HMRC appealed the decision, not on the basis that there was a business but rather that that business was mainly one of holding the property as an investment.

HMRC argued that the essence of Mrs Pawson's business was one of the provision of self-catering accommodation with some ancillary services and not vice versa.

The Upper Tribunal started with the presumption that:

'In considering these rival submissions, I take as my starting point the owning and holding of land in order to obtain an income is generally an investment activity and that such an investment may be actively managed without losing its essential character as an investment.'

The fact that the Pawsons carried on an active business did not detract from this. All of the 'services' associated with this were:

'...activities...directed at maintaining or enhancing the capital value of the property, and obtaining a regular income from its letting.'

The First tier Tribunal had misdirected itself in law:

'The services provided were all of a relatively standard nature, and they were all aimed at maximising the income which the family could obtain from the short term holiday letting of the property. Looking at the business in the round, there was in my view nothing to distinguish it from any other actively managed furnished letting business of a holiday property, and certainly no basis for concluding that the services comprised in the total package preponderated to such an extent that the business ceased to be one which was mainly of an investment nature.
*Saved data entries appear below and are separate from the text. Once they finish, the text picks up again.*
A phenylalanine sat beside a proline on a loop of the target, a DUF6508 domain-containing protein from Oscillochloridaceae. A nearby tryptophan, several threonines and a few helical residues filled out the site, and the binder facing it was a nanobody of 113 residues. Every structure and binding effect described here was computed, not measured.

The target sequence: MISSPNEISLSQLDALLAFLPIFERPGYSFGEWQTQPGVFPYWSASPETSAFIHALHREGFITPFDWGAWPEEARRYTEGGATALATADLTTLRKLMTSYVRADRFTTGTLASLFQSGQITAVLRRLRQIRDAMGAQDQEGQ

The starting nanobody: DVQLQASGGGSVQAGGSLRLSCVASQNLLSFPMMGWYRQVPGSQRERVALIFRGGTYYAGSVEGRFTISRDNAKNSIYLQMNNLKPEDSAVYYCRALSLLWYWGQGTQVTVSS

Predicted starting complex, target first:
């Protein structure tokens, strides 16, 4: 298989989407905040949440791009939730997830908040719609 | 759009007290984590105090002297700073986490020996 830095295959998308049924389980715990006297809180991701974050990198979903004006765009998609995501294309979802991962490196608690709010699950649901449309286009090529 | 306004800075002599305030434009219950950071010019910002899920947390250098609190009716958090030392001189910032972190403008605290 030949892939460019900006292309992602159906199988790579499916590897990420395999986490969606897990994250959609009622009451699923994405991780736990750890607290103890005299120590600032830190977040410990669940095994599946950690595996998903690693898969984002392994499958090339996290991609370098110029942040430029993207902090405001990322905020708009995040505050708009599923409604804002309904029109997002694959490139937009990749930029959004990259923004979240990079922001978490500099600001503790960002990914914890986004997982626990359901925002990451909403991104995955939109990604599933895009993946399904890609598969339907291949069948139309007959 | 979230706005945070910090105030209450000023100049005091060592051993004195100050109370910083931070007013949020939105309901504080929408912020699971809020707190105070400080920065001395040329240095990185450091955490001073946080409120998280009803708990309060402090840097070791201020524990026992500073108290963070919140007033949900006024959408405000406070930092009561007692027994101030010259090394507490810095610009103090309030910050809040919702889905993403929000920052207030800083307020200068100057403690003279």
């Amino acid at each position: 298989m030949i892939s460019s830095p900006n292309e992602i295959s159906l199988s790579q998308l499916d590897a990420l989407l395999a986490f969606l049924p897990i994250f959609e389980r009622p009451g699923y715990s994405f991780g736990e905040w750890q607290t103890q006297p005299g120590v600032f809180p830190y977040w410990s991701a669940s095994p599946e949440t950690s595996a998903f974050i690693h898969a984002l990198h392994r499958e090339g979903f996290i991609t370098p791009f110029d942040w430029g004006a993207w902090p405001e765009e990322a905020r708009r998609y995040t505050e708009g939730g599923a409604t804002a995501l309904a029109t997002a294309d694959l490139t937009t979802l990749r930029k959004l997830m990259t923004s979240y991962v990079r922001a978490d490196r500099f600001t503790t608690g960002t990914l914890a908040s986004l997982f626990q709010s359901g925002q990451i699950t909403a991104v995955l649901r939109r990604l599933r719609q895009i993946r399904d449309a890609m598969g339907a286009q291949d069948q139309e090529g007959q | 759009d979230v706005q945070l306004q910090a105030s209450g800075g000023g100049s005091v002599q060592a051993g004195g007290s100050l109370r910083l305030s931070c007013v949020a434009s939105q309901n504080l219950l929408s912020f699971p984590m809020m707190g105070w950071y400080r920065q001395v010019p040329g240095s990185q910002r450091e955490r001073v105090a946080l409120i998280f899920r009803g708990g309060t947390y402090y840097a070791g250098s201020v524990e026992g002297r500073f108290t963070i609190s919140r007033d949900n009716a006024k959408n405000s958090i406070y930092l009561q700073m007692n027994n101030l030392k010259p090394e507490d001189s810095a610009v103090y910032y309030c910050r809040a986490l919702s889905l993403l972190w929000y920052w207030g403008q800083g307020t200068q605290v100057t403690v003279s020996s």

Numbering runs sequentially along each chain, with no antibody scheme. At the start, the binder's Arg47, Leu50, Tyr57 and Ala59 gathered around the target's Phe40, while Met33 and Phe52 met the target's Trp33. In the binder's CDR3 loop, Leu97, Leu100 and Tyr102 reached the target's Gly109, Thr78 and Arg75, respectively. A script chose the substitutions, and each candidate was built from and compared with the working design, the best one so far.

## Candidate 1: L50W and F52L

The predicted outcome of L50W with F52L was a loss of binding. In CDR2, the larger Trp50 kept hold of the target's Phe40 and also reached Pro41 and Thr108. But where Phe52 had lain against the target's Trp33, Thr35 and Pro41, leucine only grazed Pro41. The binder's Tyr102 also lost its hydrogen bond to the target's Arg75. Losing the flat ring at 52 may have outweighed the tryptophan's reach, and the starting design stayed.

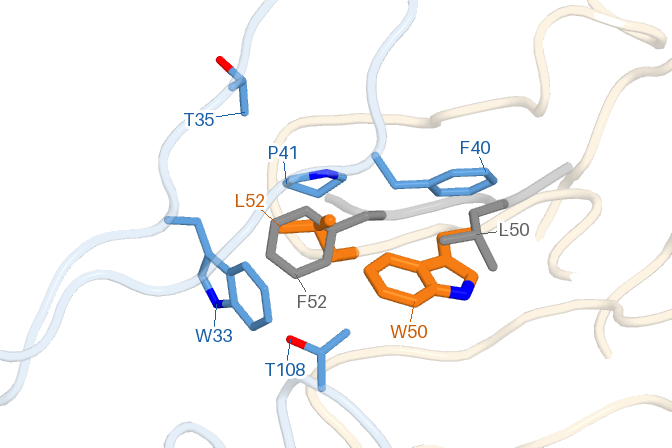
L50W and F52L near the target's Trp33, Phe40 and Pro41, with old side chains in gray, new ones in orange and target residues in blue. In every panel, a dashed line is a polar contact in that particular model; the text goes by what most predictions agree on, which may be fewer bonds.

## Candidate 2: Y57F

The FTT reached their conclusion by seeking to apply the test of how an intelligent businessman would regard the business. They do not explain, however, how an intelligent businessman, who must be assumed to be fully instructed in the relevant law, could conclude that the services elements outweighed the investment elements to such an extent that the 'mainly' test was no longer satisfied.'

So, it looks as though HMRC have been successful in showing that mainly FHL will never qualify for BPR, a change from their long-held position.